▶ [Problem to solve]
Write out exactly the lines of the entries below from the one holding "# Fitting a" to the one holding "structure tokens, strides", inclusive, and leave out all other lines.

[[ Task input, beginning ]]

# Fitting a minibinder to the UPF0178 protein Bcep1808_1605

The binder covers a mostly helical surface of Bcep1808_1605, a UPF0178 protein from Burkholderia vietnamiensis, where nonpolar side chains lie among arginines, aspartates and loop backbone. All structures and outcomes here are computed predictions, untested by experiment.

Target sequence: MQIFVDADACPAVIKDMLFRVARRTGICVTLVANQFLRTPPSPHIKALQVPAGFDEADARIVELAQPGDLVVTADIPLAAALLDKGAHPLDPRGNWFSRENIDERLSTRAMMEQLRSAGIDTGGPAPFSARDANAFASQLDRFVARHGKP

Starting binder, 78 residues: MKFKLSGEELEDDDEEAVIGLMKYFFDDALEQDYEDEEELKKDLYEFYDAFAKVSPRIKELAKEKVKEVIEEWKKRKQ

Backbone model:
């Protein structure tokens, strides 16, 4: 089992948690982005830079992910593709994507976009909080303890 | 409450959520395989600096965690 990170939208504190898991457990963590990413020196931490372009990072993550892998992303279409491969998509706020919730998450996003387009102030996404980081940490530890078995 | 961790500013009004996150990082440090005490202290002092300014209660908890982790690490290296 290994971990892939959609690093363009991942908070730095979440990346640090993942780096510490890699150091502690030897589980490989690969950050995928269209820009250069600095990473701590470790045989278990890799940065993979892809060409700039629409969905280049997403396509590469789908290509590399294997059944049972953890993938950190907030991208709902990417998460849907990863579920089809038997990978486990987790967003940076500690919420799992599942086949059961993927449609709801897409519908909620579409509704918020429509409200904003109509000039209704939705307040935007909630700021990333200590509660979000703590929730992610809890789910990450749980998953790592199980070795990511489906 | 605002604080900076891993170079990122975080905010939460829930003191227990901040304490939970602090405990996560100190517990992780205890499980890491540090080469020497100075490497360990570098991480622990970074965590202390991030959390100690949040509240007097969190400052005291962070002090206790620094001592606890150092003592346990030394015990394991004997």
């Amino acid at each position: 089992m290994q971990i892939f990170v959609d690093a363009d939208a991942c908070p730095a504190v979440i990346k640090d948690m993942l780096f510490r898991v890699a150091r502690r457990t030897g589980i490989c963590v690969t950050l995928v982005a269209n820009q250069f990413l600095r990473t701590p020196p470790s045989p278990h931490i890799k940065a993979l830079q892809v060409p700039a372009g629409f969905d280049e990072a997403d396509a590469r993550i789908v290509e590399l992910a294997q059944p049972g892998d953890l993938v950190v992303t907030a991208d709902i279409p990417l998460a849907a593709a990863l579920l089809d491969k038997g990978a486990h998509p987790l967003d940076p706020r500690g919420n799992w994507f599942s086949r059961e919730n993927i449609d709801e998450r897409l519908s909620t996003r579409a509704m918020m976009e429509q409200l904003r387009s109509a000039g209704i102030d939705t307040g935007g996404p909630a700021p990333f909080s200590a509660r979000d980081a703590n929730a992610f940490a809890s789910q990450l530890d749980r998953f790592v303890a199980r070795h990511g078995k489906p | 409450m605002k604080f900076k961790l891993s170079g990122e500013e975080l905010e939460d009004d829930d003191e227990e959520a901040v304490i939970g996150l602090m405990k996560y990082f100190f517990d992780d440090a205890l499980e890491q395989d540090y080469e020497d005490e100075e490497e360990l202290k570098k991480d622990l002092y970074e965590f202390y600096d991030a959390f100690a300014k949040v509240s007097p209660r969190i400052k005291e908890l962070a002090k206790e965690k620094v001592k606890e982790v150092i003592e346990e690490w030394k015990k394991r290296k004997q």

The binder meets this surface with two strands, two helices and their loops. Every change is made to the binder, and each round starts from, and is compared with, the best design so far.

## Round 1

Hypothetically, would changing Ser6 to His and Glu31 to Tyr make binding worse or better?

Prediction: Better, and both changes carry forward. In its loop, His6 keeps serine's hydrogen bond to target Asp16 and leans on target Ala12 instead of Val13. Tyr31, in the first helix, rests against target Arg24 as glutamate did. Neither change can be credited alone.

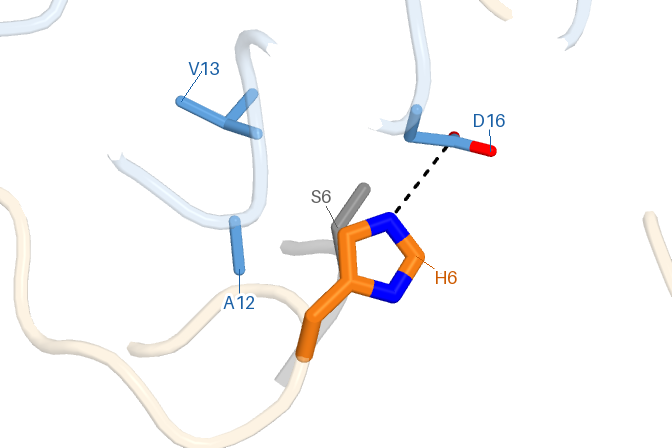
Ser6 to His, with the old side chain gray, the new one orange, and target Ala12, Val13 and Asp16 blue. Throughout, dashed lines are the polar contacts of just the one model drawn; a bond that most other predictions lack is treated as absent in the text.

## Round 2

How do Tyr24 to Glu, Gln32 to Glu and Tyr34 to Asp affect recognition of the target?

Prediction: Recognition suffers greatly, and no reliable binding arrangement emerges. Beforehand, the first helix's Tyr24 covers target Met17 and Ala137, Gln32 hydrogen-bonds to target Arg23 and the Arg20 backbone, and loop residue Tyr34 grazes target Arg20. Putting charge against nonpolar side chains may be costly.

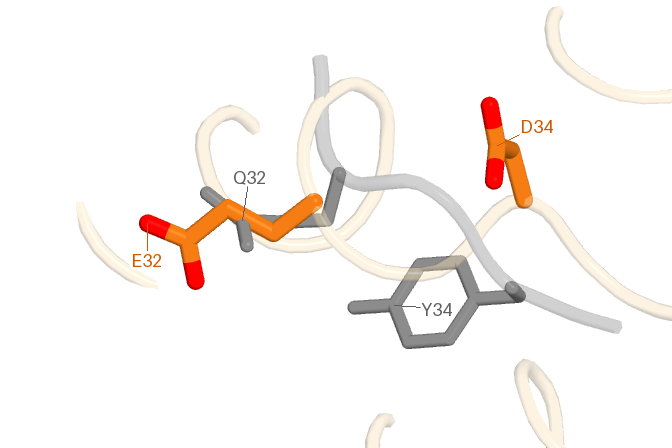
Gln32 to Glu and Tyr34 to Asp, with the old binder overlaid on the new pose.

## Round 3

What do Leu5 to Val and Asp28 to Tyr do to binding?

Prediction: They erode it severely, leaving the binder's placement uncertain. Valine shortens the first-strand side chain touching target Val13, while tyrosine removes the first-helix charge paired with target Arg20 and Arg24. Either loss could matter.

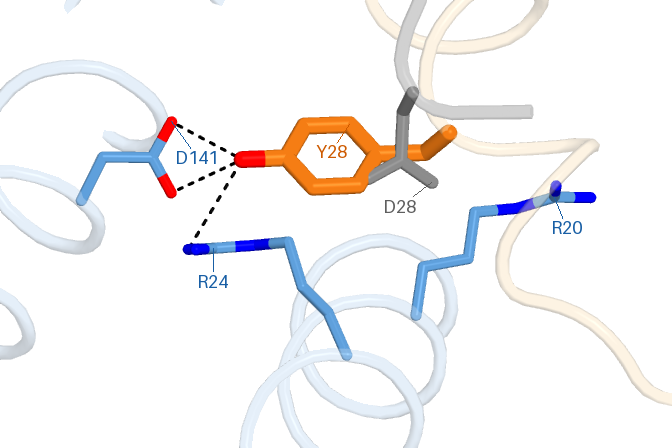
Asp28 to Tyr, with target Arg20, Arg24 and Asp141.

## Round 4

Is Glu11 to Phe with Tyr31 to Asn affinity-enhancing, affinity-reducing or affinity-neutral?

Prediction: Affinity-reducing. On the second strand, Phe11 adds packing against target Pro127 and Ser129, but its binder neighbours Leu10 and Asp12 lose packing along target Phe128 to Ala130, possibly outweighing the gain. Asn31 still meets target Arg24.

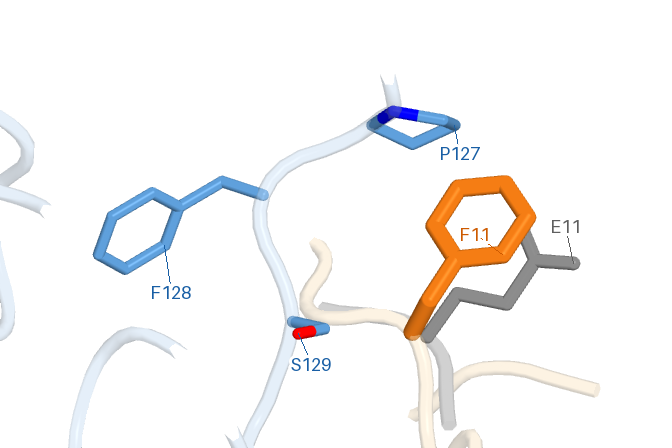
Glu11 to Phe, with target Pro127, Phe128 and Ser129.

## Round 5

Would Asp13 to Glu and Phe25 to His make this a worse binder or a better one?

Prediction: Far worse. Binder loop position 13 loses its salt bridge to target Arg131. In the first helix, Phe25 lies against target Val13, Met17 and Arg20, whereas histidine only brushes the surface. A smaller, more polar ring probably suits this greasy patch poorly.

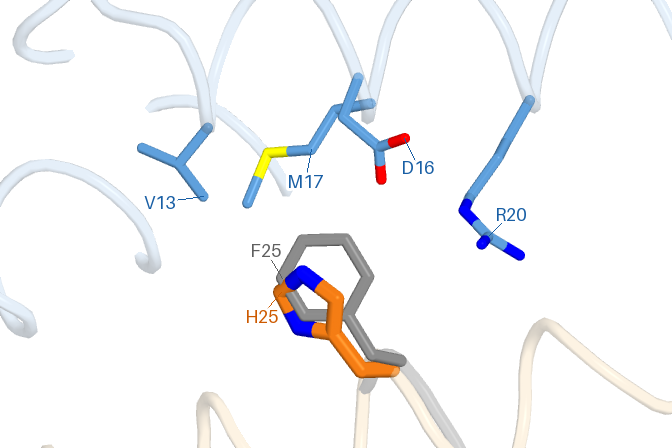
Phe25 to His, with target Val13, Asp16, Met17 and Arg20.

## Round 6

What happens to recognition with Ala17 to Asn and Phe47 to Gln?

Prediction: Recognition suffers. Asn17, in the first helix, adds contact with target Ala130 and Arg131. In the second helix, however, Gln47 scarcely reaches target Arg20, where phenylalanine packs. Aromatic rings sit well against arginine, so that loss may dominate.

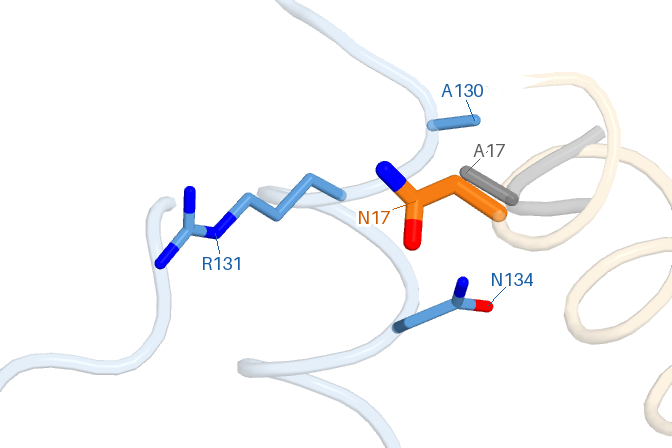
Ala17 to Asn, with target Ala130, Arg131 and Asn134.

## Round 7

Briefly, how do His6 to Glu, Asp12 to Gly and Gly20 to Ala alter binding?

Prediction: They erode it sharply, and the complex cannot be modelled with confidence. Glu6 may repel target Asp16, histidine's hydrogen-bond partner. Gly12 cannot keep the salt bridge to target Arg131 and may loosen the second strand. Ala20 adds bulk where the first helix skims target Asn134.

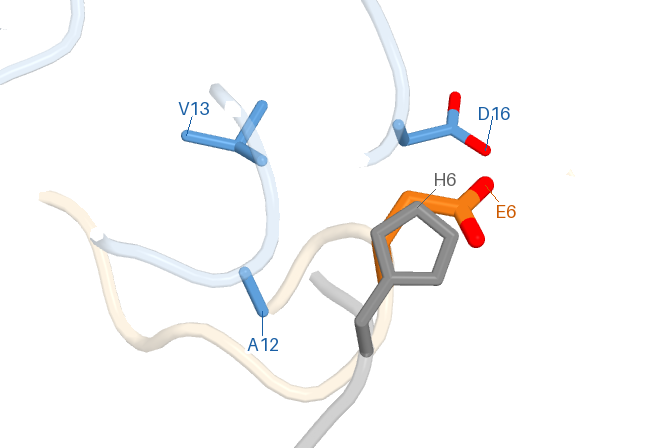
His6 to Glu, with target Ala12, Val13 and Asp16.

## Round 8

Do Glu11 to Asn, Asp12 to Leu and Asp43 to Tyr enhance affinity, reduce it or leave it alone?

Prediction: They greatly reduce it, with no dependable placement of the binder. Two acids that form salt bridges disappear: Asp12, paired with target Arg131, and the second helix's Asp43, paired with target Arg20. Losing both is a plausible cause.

[[ Task input, end ]]
[[ Task input, beginning ]]

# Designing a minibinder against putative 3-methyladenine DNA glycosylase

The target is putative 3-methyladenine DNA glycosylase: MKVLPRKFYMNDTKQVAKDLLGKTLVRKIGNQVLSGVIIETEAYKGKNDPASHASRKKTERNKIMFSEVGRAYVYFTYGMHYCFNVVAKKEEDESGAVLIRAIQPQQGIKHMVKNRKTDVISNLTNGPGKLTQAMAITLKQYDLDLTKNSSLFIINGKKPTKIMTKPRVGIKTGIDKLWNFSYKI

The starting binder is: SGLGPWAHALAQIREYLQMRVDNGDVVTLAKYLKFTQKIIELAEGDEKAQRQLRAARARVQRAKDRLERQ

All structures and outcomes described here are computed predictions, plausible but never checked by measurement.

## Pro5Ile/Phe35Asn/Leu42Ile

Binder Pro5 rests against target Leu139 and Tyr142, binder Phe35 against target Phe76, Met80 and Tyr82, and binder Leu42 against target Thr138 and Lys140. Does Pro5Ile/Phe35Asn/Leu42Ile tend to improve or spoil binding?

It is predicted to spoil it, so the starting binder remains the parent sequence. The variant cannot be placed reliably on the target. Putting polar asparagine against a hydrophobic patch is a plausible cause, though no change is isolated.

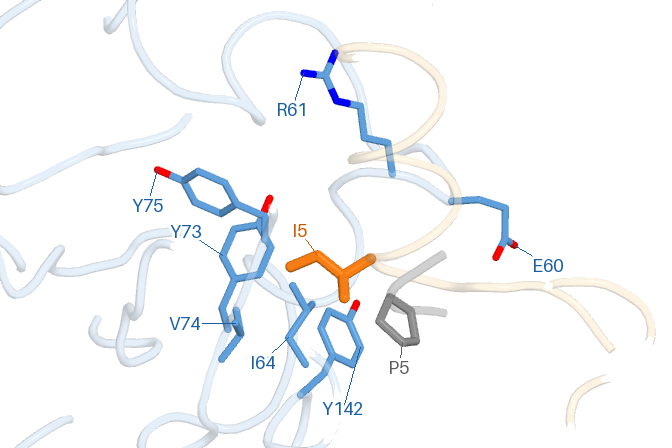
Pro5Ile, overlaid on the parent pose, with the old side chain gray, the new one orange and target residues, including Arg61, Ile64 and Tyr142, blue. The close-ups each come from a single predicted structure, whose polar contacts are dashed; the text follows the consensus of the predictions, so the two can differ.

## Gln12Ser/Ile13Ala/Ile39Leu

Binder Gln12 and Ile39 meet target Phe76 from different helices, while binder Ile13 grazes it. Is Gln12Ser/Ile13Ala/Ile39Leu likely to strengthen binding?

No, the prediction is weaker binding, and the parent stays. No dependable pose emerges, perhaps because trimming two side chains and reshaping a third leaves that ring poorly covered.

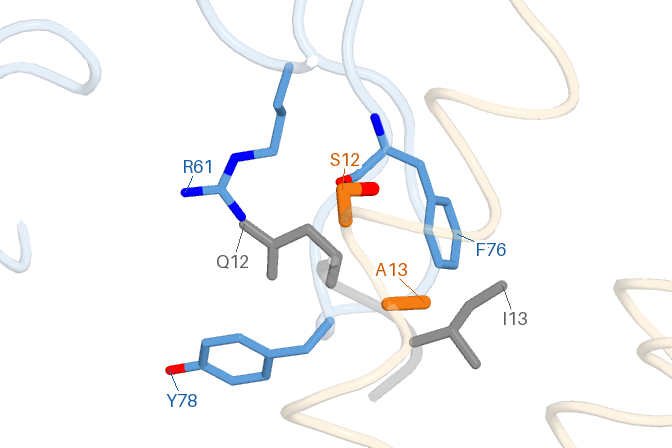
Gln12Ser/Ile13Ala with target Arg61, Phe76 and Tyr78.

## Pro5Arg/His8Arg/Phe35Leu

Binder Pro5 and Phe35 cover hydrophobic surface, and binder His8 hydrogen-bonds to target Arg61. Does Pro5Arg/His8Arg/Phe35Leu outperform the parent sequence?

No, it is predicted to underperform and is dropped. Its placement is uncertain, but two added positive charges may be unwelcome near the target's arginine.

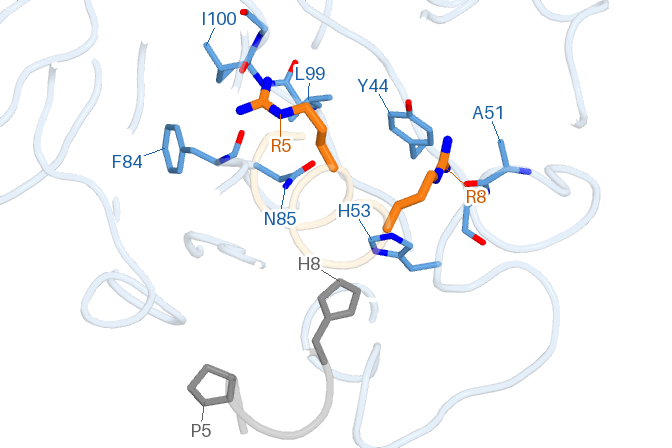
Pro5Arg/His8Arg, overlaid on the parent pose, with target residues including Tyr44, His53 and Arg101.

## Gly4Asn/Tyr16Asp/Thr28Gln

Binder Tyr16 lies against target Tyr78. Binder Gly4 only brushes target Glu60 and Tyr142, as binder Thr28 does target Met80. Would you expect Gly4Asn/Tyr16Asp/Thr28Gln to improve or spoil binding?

[[ Task input, end ]]

▶ [Exercise answer]
# Fitting a minibinder to the UPF0178 protein Bcep1808_1605

The binder covers a mostly helical surface of Bcep1808_1605, a UPF0178 protein from Burkholderia vietnamiensis, where nonpolar side chains lie among arginines, aspartates and loop backbone. All structures and outcomes here are computed predictions, untested by experiment.

Target sequence: MQIFVDADACPAVIKDMLFRVARRTGICVTLVANQFLRTPPSPHIKALQVPAGFDEADARIVELAQPGDLVVTADIPLAAALLDKGAHPLDPRGNWFSRENIDERLSTRAMMEQLRSAGIDTGGPAPFSARDANAFASQLDRFVARHGKP

Starting binder, 78 residues: MKFKLSGEELEDDDEEAVIGLMKYFFDDALEQDYEDEEELKKDLYEFYDAFAKVSPRIKELAKEKVKEVIEEWKKRKQ

Backbone model:
């Protein structure tokens, strides 16, 4: 089992948690982005830079992910593709994507976009909080303890 | 409450959520395989600096965690 990170939208504190898991457990963590990413020196931490372009990072993550892998992303279409491969998509706020919730998450996003387009102030996404980081940490530890078995 | 961790500013009004996150990082440090005490202290002092300014209660908890982790690490290296 290994971990892939959609690093363009991942908070730095979440990346640090993942780096510490890699150091502690030897589980490989690969950050995928269209820009250069600095990473701590470790045989278990890799940065993979892809060409700039629409969905280049997403396509590469789908290509590399294997059944049972953890993938950190907030991208709902990417998460849907990863579920089809038997990978486990987790967003940076500690919420799992599942086949059961993927449609709801897409519908909620579409509704918020429509409200904003109509000039209704939705307040935007909630700021990333200590509660979000703590929730992610809890789910990450749980998953790592199980070795990511489906 | 605002604080900076891993170079990122975080905010939460829930003191227990901040304490939970602090405990996560100190517990992780205890499980890491540090080469020497100075490497360990570098991480622990970074965590202390991030959390100690949040509240007097969190400052005291962070002090206790620094001592606890150092003592346990030394015990394991004997």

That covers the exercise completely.